───── EXCERPTED DATA
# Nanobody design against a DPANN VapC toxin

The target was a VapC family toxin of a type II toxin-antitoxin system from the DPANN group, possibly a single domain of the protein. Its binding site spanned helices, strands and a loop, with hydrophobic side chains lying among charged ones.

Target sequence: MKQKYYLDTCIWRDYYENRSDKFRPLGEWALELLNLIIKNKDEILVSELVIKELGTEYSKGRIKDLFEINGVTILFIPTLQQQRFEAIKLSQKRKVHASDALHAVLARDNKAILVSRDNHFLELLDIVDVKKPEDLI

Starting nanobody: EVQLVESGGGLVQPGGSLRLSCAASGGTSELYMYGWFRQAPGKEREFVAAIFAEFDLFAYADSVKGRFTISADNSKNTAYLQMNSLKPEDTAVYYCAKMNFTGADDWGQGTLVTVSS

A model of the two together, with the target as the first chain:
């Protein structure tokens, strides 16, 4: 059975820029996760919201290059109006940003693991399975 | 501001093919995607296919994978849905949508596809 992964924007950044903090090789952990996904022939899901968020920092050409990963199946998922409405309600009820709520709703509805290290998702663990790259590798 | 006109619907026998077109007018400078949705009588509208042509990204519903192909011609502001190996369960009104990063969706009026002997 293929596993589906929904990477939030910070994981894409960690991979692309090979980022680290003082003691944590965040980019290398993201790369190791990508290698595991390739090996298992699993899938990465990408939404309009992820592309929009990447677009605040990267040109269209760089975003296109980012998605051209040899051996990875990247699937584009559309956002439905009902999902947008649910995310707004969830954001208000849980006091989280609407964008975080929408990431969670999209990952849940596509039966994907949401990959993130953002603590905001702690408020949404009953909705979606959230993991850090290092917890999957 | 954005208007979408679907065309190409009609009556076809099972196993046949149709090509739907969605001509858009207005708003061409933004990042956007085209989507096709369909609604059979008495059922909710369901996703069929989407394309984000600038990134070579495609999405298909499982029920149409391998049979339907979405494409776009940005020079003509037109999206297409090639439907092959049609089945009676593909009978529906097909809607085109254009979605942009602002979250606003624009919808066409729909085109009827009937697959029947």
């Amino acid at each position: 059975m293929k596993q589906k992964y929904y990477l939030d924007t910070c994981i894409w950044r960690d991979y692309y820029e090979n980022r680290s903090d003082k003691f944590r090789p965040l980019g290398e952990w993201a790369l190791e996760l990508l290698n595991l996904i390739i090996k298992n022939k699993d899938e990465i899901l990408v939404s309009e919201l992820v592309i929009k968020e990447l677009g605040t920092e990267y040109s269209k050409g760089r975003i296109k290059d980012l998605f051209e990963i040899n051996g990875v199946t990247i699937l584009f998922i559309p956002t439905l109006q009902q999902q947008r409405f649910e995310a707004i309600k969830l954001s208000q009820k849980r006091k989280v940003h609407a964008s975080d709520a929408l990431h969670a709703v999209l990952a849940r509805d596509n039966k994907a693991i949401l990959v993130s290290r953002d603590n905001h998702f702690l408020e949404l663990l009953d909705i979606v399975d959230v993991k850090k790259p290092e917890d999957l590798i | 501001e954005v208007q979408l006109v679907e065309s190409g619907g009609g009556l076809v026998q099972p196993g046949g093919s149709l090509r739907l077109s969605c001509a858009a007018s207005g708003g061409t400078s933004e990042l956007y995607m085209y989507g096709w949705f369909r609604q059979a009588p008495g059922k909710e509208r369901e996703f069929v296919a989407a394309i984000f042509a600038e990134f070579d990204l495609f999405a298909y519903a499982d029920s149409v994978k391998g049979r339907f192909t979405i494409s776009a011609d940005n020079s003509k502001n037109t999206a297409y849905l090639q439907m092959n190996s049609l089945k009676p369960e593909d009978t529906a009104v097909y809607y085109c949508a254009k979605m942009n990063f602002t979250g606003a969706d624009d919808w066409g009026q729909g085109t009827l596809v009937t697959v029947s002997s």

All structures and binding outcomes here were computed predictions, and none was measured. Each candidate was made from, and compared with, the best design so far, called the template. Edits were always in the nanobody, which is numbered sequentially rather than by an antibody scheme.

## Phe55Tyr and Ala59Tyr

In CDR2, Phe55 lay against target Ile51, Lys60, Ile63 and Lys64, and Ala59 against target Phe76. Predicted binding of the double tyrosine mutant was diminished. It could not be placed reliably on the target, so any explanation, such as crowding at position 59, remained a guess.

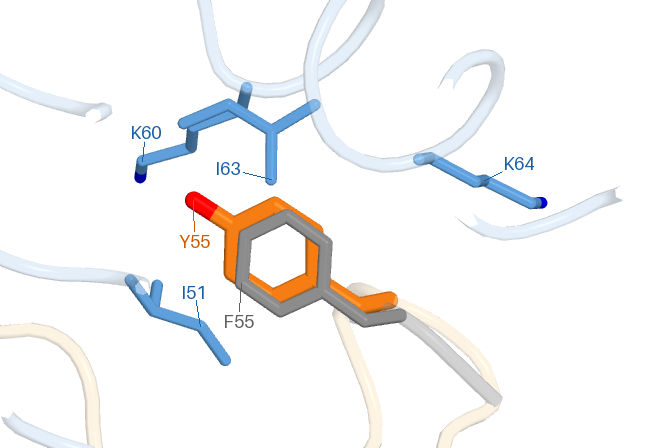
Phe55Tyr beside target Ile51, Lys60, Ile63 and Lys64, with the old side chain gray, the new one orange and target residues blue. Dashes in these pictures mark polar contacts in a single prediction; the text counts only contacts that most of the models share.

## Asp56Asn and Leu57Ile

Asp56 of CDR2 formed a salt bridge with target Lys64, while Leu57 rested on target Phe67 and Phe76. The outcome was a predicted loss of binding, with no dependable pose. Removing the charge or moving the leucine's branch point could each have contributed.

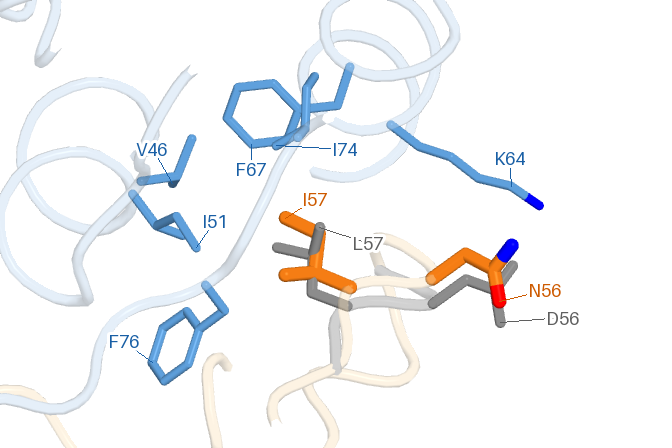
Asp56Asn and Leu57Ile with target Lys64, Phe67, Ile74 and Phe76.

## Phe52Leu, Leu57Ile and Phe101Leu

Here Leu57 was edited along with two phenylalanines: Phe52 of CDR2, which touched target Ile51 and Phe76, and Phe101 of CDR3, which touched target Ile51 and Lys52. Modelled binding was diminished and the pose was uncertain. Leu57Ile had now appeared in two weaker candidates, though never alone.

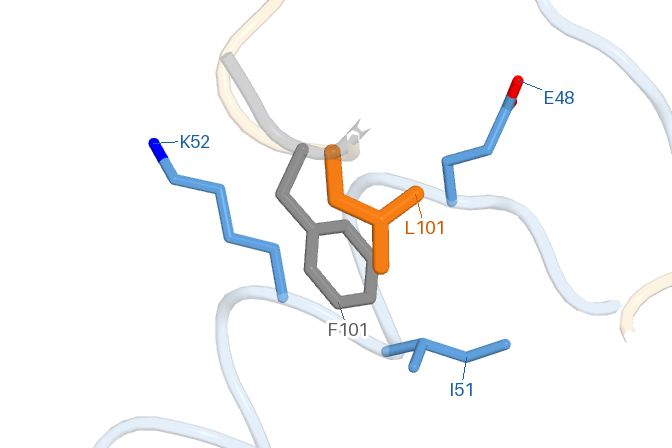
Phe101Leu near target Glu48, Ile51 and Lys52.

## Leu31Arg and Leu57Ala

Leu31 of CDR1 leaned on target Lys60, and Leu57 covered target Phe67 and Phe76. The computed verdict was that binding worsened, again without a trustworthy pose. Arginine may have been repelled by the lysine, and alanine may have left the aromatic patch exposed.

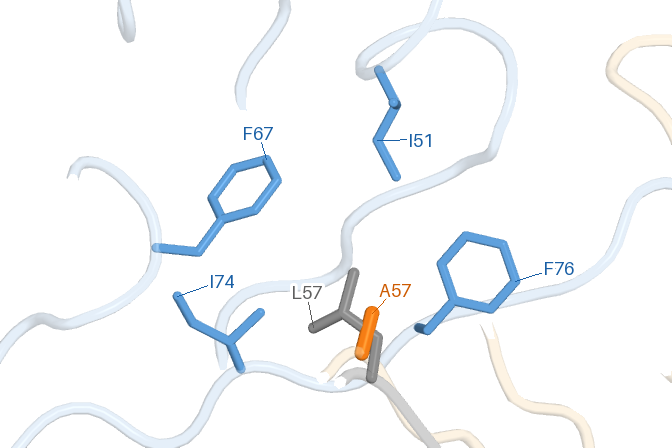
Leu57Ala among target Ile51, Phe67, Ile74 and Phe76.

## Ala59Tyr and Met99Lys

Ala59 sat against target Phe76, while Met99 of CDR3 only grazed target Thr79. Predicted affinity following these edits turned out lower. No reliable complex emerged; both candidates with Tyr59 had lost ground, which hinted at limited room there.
──────────
BRIEF - Output exactly the lines from the line with "Phe101Leu near target Glu48, Ile51 and Lys52." to the last line of the records, including both, and leave every picture out.

ANSWER SECTION -
Phe101Leu near target Glu48, Ile51 and Lys52.

## Leu31Arg and Leu57Ala

Leu31 of CDR1 leaned on target Lys60, and Leu57 covered target Phe67 and Phe76. The computed verdict was that binding worsened, again without a trustworthy pose. Arginine may have been repelled by the lysine, and alanine may have left the aromatic patch exposed.

Leu57Ala among target Ile51, Phe67, Ile74 and Phe76.

## Ala59Tyr and Met99Lys

Ala59 sat against target Phe76, while Met99 of CDR3 only grazed target Thr79. Predicted affinity following these edits turned out lower. No reliable complex emerged; both candidates with Tyr59 had lost ground, which hinted at limited room there.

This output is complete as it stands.